Records contained in a dataset:
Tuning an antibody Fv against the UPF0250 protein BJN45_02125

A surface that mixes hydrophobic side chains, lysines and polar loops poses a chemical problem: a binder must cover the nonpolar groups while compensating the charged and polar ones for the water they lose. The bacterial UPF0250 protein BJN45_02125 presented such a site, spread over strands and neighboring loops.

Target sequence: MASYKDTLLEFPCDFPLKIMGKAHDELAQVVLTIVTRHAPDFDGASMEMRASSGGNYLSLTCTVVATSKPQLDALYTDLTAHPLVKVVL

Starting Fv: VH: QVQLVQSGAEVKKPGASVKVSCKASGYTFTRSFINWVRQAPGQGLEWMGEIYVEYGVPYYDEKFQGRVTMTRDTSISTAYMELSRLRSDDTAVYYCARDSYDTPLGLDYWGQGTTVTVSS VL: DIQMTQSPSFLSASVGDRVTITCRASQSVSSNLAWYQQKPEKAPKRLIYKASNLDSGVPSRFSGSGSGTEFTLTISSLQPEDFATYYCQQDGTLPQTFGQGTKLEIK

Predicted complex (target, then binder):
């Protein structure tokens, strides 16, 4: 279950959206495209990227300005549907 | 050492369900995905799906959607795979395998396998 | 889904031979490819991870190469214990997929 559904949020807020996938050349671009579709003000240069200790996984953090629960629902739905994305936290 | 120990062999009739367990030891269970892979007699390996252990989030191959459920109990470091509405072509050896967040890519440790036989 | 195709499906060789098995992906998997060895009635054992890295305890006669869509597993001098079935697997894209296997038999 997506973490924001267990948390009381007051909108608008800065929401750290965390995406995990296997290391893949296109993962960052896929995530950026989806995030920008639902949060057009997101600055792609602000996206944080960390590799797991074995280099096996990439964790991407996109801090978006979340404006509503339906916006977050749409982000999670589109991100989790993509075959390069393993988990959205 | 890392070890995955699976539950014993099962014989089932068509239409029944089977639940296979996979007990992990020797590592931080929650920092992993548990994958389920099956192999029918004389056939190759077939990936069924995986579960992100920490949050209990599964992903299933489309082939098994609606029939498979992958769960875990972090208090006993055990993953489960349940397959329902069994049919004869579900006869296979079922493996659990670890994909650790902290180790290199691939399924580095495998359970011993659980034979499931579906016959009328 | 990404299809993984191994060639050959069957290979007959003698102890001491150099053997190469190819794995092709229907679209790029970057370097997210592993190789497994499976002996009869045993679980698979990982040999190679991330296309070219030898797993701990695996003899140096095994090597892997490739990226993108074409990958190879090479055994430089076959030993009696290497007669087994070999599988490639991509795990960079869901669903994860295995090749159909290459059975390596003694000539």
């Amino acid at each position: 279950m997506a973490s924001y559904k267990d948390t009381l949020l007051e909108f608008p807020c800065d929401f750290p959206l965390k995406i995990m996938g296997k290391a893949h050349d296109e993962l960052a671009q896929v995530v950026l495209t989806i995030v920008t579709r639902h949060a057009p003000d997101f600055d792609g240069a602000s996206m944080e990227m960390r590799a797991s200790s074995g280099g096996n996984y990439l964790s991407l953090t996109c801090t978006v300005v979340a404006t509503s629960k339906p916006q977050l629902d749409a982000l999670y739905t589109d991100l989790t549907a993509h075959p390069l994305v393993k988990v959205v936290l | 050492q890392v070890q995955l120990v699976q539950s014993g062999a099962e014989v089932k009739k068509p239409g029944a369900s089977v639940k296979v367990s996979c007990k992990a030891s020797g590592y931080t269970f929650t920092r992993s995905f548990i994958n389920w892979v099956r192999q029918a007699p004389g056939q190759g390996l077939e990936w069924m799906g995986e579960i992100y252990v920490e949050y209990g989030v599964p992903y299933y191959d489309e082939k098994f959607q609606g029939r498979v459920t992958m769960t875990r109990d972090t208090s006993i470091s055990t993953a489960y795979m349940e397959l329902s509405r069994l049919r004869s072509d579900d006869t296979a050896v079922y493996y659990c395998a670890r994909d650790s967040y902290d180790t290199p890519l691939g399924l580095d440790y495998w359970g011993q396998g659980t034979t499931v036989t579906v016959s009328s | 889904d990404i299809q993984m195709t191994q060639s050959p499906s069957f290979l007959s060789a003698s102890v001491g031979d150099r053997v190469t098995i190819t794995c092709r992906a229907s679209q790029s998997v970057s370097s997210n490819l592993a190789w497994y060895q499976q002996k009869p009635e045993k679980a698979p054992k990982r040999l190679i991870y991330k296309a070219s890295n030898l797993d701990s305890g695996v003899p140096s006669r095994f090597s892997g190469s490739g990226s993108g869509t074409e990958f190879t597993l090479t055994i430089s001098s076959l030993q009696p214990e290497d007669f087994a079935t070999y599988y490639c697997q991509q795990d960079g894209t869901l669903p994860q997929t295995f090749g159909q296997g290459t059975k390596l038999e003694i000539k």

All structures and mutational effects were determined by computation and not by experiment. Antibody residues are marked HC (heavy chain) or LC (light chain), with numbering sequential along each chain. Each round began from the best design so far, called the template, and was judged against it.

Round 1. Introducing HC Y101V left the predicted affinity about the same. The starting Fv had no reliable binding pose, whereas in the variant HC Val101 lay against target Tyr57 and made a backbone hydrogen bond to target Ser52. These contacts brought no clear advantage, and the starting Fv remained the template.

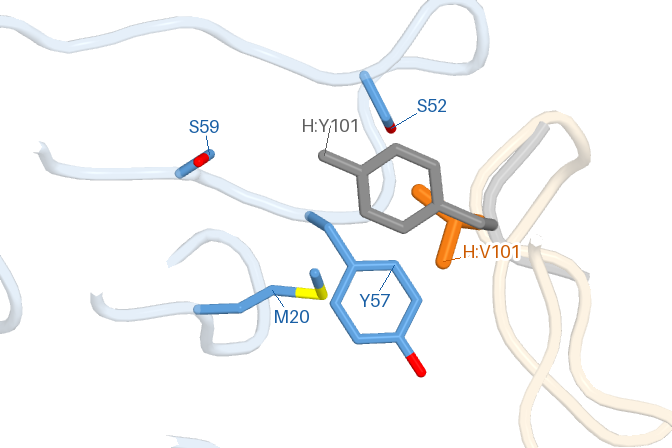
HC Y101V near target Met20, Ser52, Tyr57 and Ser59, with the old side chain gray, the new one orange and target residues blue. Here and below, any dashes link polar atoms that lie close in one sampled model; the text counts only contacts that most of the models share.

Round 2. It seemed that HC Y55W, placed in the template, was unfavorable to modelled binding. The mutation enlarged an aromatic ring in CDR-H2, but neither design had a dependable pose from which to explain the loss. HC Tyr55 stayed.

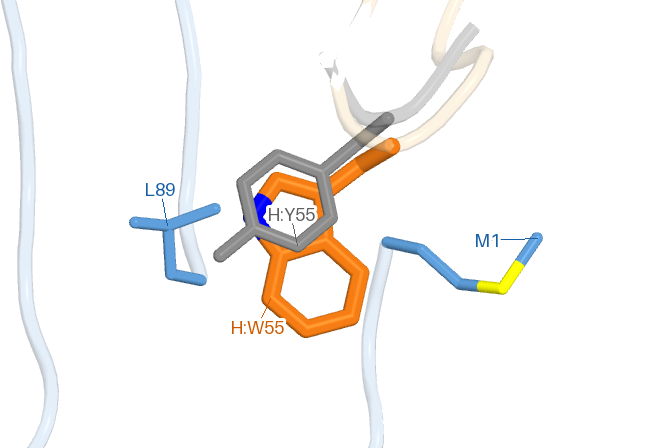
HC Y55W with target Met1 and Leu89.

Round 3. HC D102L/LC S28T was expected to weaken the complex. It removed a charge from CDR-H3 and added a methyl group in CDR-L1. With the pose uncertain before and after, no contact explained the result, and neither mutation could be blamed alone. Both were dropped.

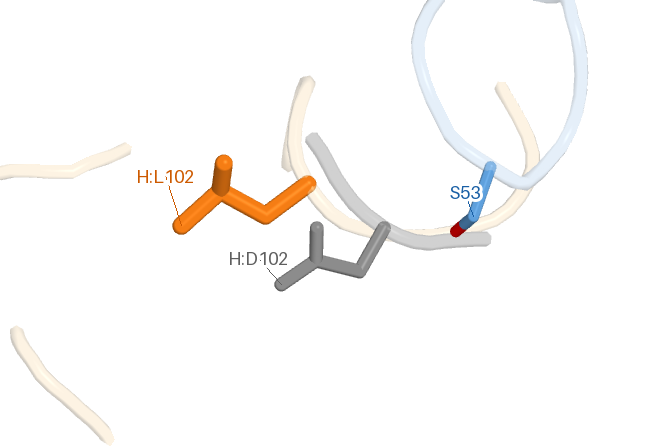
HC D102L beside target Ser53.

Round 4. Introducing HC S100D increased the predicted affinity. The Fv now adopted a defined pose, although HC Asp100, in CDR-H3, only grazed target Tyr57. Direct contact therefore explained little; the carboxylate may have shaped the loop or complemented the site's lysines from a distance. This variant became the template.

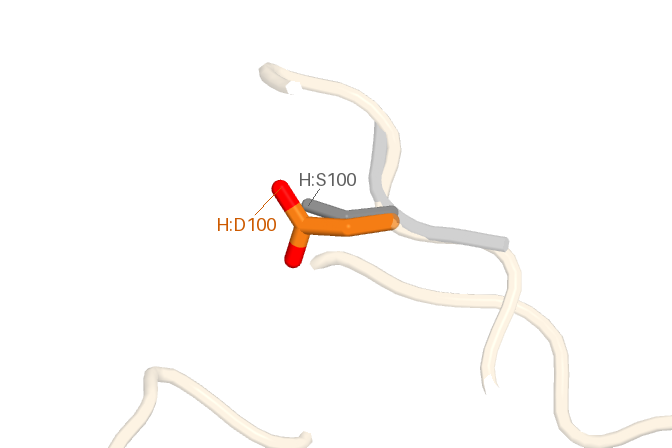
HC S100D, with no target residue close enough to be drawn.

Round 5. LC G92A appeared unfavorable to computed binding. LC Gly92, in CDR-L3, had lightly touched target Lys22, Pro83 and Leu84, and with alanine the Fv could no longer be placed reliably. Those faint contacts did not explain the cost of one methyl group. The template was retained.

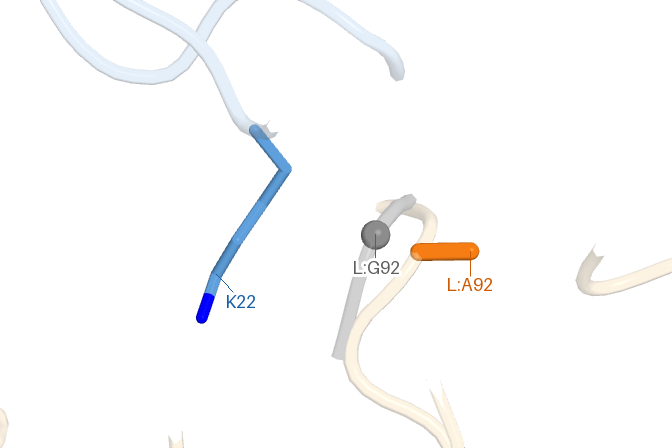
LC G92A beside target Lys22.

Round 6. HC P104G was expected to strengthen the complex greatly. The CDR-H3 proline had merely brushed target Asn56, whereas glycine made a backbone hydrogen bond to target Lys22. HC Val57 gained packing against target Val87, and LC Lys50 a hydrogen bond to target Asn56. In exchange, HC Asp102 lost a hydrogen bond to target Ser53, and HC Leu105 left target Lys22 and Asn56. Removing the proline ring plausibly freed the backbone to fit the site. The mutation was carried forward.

What to work on: All entries should be restated word for word; no images belong in the copy.

Expected answer:
Tuning an antibody Fv against the UPF0250 protein BJN45_02125

A surface that mixes hydrophobic side chains, lysines and polar loops poses a chemical problem: a binder must cover the nonpolar groups while compensating the charged and polar ones for the water they lose. The bacterial UPF0250 protein BJN45_02125 presented such a site, spread over strands and neighboring loops.

Target sequence: MASYKDTLLEFPCDFPLKIMGKAHDELAQVVLTIVTRHAPDFDGASMEMRASSGGNYLSLTCTVVATSKPQLDALYTDLTAHPLVKVVL

Starting Fv: VH: QVQLVQSGAEVKKPGASVKVSCKASGYTFTRSFINWVRQAPGQGLEWMGEIYVEYGVPYYDEKFQGRVTMTRDTSISTAYMELSRLRSDDTAVYYCARDSYDTPLGLDYWGQGTTVTVSS VL: DIQMTQSPSFLSASVGDRVTITCRASQSVSSNLAWYQQKPEKAPKRLIYKASNLDSGVPSRFSGSGSGTEFTLTISSLQPEDFATYYCQQDGTLPQTFGQGTKLEIK

Predicted complex (target, then binder):
């Protein structure tokens, strides 16, 4: 279950959206495209990227300005549907 | 050492369900995905799906959607795979395998396998 | 889904031979490819991870190469214990997929 559904949020807020996938050349671009579709003000240069200790996984953090629960629902739905994305936290 | 120990062999009739367990030891269970892979007699390996252990989030191959459920109990470091509405072509050896967040890519440790036989 | 195709499906060789098995992906998997060895009635054992890295305890006669869509597993001098079935697997894209296997038999 997506973490924001267990948390009381007051909108608008800065929401750290965390995406995990296997290391893949296109993962960052896929995530950026989806995030920008639902949060057009997101600055792609602000996206944080960390590799797991074995280099096996990439964790991407996109801090978006979340404006509503339906916006977050749409982000999670589109991100989790993509075959390069393993988990959205 | 890392070890995955699976539950014993099962014989089932068509239409029944089977639940296979996979007990992990020797590592931080929650920092992993548990994958389920099956192999029918004389056939190759077939990936069924995986579960992100920490949050209990599964992903299933489309082939098994609606029939498979992958769960875990972090208090006993055990993953489960349940397959329902069994049919004869579900006869296979079922493996659990670890994909650790902290180790290199691939399924580095495998359970011993659980034979499931579906016959009328 | 990404299809993984191994060639050959069957290979007959003698102890001491150099053997190469190819794995092709229907679209790029970057370097997210592993190789497994499976002996009869045993679980698979990982040999190679991330296309070219030898797993701990695996003899140096095994090597892997490739990226993108074409990958190879090479055994430089076959030993009696290497007669087994070999599988490639991509795990960079869901669903994860295995090749159909290459059975390596003694000539």
């Amino acid at each position: 279950m997506a973490s924001y559904k267990d948390t009381l949020l007051e909108f608008p807020c800065d929401f750290p959206l965390k995406i995990m996938g296997k290391a893949h050349d296109e993962l960052a671009q896929v995530v950026l495209t989806i995030v920008t579709r639902h949060a057009p003000d997101f600055d792609g240069a602000s996206m944080e990227m960390r590799a797991s200790s074995g280099g096996n996984y990439l964790s991407l953090t996109c801090t978006v300005v979340a404006t509503s629960k339906p916006q977050l629902d749409a982000l999670y739905t589109d991100l989790t549907a993509h075959p390069l994305v393993k988990v959205v936290l | 050492q890392v070890q995955l120990v699976q539950s014993g062999a099962e014989v089932k009739k068509p239409g029944a369900s089977v639940k296979v367990s996979c007990k992990a030891s020797g590592y931080t269970f929650t920092r992993s995905f548990i994958n389920w892979v099956r192999q029918a007699p004389g056939q190759g390996l077939e990936w069924m799906g995986e579960i992100y252990v920490e949050y209990g989030v599964p992903y299933y191959d489309e082939k098994f959607q609606g029939r498979v459920t992958m769960t875990r109990d972090t208090s006993i470091s055990t993953a489960y795979m349940e397959l329902s509405r069994l049919r004869s072509d579900d006869t296979a050896v079922y493996y659990c395998a670890r994909d650790s967040y902290d180790t290199p890519l691939g399924l580095d440790y495998w359970g011993q396998g659980t034979t499931v036989t579906v016959s009328s | 889904d990404i299809q993984m195709t191994q060639s050959p499906s069957f290979l007959s060789a003698s102890v001491g031979d150099r053997v190469t098995i190819t794995c092709r992906a229907s679209q790029s998997v970057s370097s997210n490819l592993a190789w497994y060895q499976q002996k009869p009635e045993k679980a698979p054992k990982r040999l190679i991870y991330k296309a070219s890295n030898l797993d701990s305890g695996v003899p140096s006669r095994f090597s892997g190469s490739g990226s993108g869509t074409e990958f190879t597993l090479t055994i430089s001098s076959l030993q009696p214990e290497d007669f087994a079935t070999y599988y490639c697997q991509q795990d960079g894209t869901l669903p994860q997929t295995f090749g159909q296997g290459t059975k390596l038999e003694i000539k």

All structures and mutational effects were determined by computation and not by experiment. Antibody residues are marked HC (heavy chain) or LC (light chain), with numbering sequential along each chain. Each round began from the best design so far, called the template, and was judged against it.

Round 1. Introducing HC Y101V left the predicted affinity about the same. The starting Fv had no reliable binding pose, whereas in the variant HC Val101 lay against target Tyr57 and made a backbone hydrogen bond to target Ser52. These contacts brought no clear advantage, and the starting Fv remained the template.

HC Y101V near target Met20, Ser52, Tyr57 and Ser59, with the old side chain gray, the new one orange and target residues blue. Here and below, any dashes link polar atoms that lie close in one sampled model; the text counts only contacts that most of the models share.

Round 2. It seemed that HC Y55W, placed in the template, was unfavorable to modelled binding. The mutation enlarged an aromatic ring in CDR-H2, but neither design had a dependable pose from which to explain the loss. HC Tyr55 stayed.

HC Y55W with target Met1 and Leu89.

Round 3. HC D102L/LC S28T was expected to weaken the complex. It removed a charge from CDR-H3 and added a methyl group in CDR-L1. With the pose uncertain before and after, no contact explained the result, and neither mutation could be blamed alone. Both were dropped.

HC D102L beside target Ser53.

Round 4. Introducing HC S100D increased the predicted affinity. The Fv now adopted a defined pose, although HC Asp100, in CDR-H3, only grazed target Tyr57. Direct contact therefore explained little; the carboxylate may have shaped the loop or complemented the site's lysines from a distance. This variant became the template.

HC S100D, with no target residue close enough to be drawn.

Round 5. LC G92A appeared unfavorable to computed binding. LC Gly92, in CDR-L3, had lightly touched target Lys22, Pro83 and Leu84, and with alanine the Fv could no longer be placed reliably. Those faint contacts did not explain the cost of one methyl group. The template was retained.

LC G92A beside target Lys22.

Round 6. HC P104G was expected to strengthen the complex greatly. The CDR-H3 proline had merely brushed target Asn56, whereas glycine made a backbone hydrogen bond to target Lys22. HC Val57 gained packing against target Val87, and LC Lys50 a hydrogen bond to target Asn56. In exchange, HC Asp102 lost a hydrogen bond to target Ser53, and HC Leu105 left target Lys22 and Asn56. Removing the proline ring plausibly freed the backbone to fit the site. The mutation was carried forward.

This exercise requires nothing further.